One of the president’s most basic duties is to uphold the laws of the land, laws that include those codified in international treaties to which the United States is signatory. Upholding and enforcing the laws requires investigating those suspected of crimes, indicting them if evidence warrants, and punishing them if found guilty in a fair courtroom.
Those who tortured – from the planning to the approval to the implementation – violated the law. Laws, and by extension the rights our laws both represent and protect, are only as good as their enforcement.
President Obama, for all that he has thus far done well to reverse the policies and precedents of his predecessor, has thus far not made enforcing the law a priority in the case of torture, which is a war crime. We should care if for no other reason than failure to prosecute war criminals undermines the rights we all enjoy.
The Constitution doesn’t guarantee health care, or public transportation, or college scholarships, except to the extent that it exists to "promote the general welfare".
It does, however, guarantee protection from unlawful search and seizure, and the right of habeas corpus, but these guarantees are dependent upon their active enforcement.
Refusing to investigate serious human rights abuses has the effect of condoning them, regardless how unequivocal the current president’s rhetoric in condemning them. Imagine if President Truman had issued "stern criticisms" of Japanese and German atrocities during WWII, but then declared that retribution was backward looking, and that the world needed to move on.
Certainly, the scale of Japanese and German human rights abuses were far in excess than those committed under the protective umbrella of the Bush-Cheney White House.
However, the United States claims to be a nation of laws, a beacon of democracy, an upholder of human rights. Refusing to prosecute human rights abuses committed by Americans sends the unambiguous message that the U.S. government is not serious about human rights. Any subsequent criticism by our nation of another nation’s supposed human rights abuses will have no credibility, and will be widely and correctly regarded as utter hypocrisy.
Refusing to investigate human rights abuses authorized by a prior presidential administration also sends the message to future administrations that they can do what they want, free from fear of consequences.

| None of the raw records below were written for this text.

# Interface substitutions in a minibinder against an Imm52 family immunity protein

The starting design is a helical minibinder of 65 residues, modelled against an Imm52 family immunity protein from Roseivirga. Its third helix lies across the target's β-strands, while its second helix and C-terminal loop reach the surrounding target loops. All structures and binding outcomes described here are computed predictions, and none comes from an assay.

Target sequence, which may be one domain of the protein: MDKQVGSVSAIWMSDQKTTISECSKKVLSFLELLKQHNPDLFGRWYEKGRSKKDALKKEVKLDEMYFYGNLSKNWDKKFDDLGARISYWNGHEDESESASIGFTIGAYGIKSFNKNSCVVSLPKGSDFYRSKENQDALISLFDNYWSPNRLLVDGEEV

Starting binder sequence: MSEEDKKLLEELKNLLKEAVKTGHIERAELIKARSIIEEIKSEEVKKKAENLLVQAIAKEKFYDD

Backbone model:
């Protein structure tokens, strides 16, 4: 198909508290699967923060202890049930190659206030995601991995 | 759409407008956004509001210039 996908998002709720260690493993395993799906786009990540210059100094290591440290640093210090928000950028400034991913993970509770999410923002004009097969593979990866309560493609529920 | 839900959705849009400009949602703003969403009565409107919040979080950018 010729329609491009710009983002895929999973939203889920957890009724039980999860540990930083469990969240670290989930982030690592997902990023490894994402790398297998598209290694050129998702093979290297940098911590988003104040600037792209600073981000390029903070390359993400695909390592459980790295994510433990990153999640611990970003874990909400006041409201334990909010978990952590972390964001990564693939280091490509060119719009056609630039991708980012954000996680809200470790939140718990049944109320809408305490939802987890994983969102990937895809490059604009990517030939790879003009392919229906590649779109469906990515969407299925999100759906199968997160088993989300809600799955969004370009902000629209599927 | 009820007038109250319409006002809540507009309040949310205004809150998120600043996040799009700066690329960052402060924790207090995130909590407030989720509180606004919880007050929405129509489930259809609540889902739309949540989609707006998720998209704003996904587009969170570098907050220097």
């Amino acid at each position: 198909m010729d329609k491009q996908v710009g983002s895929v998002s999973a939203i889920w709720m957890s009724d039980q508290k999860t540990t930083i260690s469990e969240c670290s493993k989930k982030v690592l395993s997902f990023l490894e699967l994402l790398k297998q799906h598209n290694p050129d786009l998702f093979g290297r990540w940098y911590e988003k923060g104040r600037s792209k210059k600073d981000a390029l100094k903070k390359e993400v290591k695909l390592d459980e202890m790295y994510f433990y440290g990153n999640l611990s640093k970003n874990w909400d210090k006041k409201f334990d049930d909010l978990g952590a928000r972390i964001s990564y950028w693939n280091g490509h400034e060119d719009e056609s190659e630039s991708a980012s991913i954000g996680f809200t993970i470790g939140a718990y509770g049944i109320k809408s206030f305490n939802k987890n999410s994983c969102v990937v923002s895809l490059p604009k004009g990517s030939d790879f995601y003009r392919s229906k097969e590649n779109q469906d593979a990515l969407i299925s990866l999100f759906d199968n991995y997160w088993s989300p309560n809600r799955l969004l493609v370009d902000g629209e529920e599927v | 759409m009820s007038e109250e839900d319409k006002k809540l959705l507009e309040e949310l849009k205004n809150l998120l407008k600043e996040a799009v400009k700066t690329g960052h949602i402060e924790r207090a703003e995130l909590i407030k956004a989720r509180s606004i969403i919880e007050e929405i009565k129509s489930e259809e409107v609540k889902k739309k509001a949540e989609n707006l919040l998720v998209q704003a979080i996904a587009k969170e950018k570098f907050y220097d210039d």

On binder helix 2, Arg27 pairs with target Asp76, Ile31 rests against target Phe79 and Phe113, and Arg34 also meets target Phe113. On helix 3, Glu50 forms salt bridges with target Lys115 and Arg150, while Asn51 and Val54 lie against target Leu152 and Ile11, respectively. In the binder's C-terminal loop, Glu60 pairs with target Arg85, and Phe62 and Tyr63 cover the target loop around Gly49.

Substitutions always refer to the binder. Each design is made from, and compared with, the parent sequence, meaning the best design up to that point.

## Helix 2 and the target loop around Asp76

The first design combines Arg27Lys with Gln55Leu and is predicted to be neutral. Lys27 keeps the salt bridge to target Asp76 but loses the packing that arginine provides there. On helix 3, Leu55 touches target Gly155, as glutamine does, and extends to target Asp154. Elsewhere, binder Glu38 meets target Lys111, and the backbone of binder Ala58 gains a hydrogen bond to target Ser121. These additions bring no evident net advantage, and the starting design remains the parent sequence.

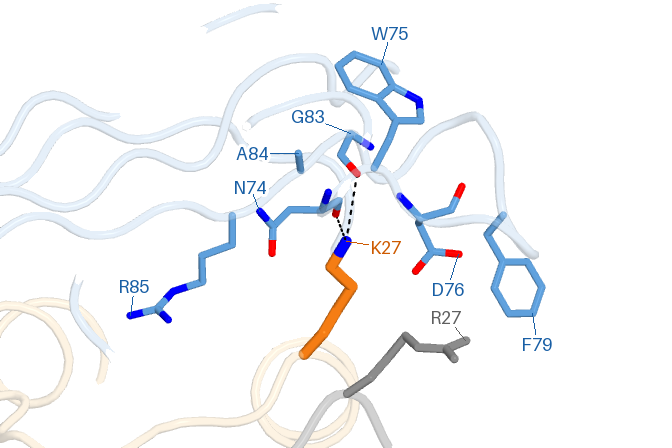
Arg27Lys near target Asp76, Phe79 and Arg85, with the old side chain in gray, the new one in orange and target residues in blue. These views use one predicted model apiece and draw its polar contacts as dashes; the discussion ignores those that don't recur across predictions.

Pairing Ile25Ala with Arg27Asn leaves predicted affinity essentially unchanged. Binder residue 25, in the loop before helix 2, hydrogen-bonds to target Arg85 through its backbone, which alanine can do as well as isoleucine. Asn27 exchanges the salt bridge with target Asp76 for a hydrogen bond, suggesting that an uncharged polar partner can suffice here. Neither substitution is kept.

If given, upon taking the oath of office, such an automatic get-out-of-jail card, how can we the public fully then trust the executive branch to act properly and constitutionally?

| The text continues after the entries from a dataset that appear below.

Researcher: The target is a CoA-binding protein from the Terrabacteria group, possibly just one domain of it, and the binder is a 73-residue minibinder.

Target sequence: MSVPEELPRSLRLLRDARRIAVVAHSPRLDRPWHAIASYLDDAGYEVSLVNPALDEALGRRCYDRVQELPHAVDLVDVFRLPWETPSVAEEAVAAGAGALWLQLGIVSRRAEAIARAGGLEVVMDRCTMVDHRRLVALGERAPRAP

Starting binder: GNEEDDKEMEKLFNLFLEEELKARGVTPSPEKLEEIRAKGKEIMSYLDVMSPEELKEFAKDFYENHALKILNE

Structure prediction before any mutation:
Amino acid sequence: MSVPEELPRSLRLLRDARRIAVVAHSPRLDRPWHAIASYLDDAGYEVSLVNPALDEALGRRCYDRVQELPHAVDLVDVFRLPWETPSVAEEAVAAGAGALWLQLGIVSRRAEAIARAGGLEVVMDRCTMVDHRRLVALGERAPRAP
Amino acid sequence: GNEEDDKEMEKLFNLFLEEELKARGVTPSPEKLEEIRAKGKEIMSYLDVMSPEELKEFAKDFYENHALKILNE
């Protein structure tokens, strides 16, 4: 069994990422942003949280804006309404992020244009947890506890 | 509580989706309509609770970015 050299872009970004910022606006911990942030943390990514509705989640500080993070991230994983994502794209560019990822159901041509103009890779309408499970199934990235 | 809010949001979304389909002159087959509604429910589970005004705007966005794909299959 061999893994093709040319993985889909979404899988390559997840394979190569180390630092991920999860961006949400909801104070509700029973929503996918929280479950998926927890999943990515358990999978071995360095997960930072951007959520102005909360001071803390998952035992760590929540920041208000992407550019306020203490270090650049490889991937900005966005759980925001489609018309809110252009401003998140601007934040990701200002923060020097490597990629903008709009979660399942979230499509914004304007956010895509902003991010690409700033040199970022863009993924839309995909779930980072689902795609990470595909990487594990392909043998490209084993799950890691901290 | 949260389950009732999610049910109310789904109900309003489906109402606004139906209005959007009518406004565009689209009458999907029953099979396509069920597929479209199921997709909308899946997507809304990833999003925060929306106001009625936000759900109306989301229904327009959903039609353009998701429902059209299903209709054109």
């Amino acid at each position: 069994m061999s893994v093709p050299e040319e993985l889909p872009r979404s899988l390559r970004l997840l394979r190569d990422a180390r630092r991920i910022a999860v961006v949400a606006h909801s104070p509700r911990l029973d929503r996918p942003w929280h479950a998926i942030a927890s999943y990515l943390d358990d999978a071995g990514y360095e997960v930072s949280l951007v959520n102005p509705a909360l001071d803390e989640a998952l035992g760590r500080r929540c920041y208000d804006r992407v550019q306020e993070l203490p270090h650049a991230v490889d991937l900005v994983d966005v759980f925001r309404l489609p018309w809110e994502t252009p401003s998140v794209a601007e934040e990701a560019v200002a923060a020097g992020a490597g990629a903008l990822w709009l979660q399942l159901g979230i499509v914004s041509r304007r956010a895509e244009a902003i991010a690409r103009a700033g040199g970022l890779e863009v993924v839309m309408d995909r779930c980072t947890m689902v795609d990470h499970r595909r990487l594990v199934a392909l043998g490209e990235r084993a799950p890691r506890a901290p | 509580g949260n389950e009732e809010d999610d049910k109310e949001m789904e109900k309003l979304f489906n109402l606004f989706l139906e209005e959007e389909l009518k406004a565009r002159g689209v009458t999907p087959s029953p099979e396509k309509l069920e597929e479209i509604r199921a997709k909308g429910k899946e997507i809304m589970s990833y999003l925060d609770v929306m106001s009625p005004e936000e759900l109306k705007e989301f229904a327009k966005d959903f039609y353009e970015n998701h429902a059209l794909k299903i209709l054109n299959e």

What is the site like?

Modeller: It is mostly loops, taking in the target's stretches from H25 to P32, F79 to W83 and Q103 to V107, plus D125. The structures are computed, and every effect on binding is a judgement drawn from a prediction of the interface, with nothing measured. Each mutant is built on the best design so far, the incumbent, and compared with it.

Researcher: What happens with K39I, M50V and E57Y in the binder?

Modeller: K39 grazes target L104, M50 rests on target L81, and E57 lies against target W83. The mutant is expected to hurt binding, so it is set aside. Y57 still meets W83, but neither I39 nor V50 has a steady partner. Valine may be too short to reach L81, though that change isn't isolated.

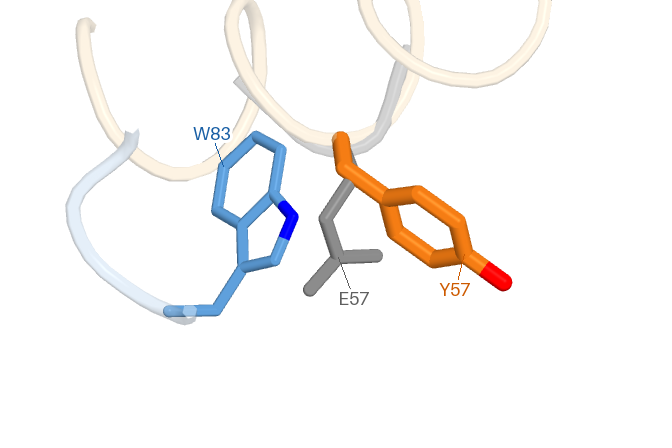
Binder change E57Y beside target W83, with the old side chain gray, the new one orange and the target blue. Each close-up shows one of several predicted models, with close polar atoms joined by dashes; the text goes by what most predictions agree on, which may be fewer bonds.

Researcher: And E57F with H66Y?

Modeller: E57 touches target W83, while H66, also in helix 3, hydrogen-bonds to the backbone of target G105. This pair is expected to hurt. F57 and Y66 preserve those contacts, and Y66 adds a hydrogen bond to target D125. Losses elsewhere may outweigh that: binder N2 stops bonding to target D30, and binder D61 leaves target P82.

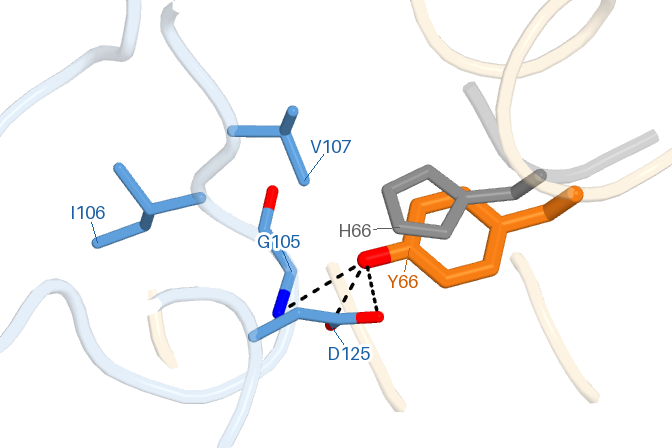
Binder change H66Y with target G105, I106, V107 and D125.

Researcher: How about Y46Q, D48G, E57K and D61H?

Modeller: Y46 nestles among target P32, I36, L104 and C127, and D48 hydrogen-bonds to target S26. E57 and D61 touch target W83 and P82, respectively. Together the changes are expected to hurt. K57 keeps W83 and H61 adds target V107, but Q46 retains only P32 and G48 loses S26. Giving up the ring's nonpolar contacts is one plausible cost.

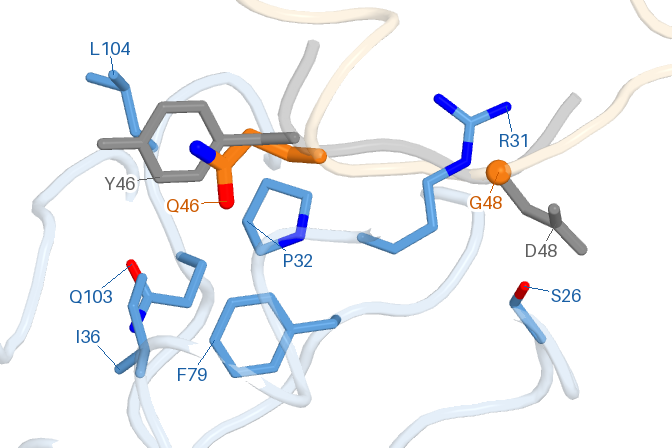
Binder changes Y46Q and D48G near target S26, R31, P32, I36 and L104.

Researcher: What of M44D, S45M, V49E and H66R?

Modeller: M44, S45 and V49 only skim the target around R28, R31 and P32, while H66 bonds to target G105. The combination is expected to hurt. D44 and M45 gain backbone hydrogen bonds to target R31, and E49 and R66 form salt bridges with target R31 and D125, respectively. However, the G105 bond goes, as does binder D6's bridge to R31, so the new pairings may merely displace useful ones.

I have long said that I fear for our national security not from without. America is too strong for a few religiously crazed terrorists. I fear more what could happen from within.
President Obama has said no future president would ever make the same mistake on torture. I am not reassured. There were laws, clear and constitutional, on the books when Bush pushed through his torture program. The only way to prevent future use of torture is to prosecute past use. Nothing short of prosecuting everyone who engaged in, ordered, or facilitated torture will be sufficient to eliminate this evil from our nation’s future.
Investigating human rights abuses committed under the permissive watch of the Bush-Cheney White House may upset the rather small minority of Americans who, in the end, still supported the administration, but it will bring our country another step closer to justice for all. Unfortunately, there is never a "good time" to investigate abuses committed by officials of a prior administration. Human nature holds that the more time is allowed to pass without taking action, the less action is likely to be taken.
We must now investigate, follow the evidence where it leads, and prosecute where appropriate. Otherwise we are not who we say or think we are as a people and a nation. Otherwise the phrase most associated with the United States will not be "liberty and justice for all", but rather "do as I say, not as I do."
"To preserve, protect, and defend the Constitution." The Presidency’s first duty. Allowing war criminals to escape justice for their crimes is an abrogation of that duty.
Mr. President, your predecessor liked to call himself "The Decider". Sir, I would like that one day very soon we the public can call you "The Enforcer".
Enforce the laws, Mr. President. Do it now, while your ship rides high on the waves of fickle public opinion; while those fleeting political winds are for now at your back.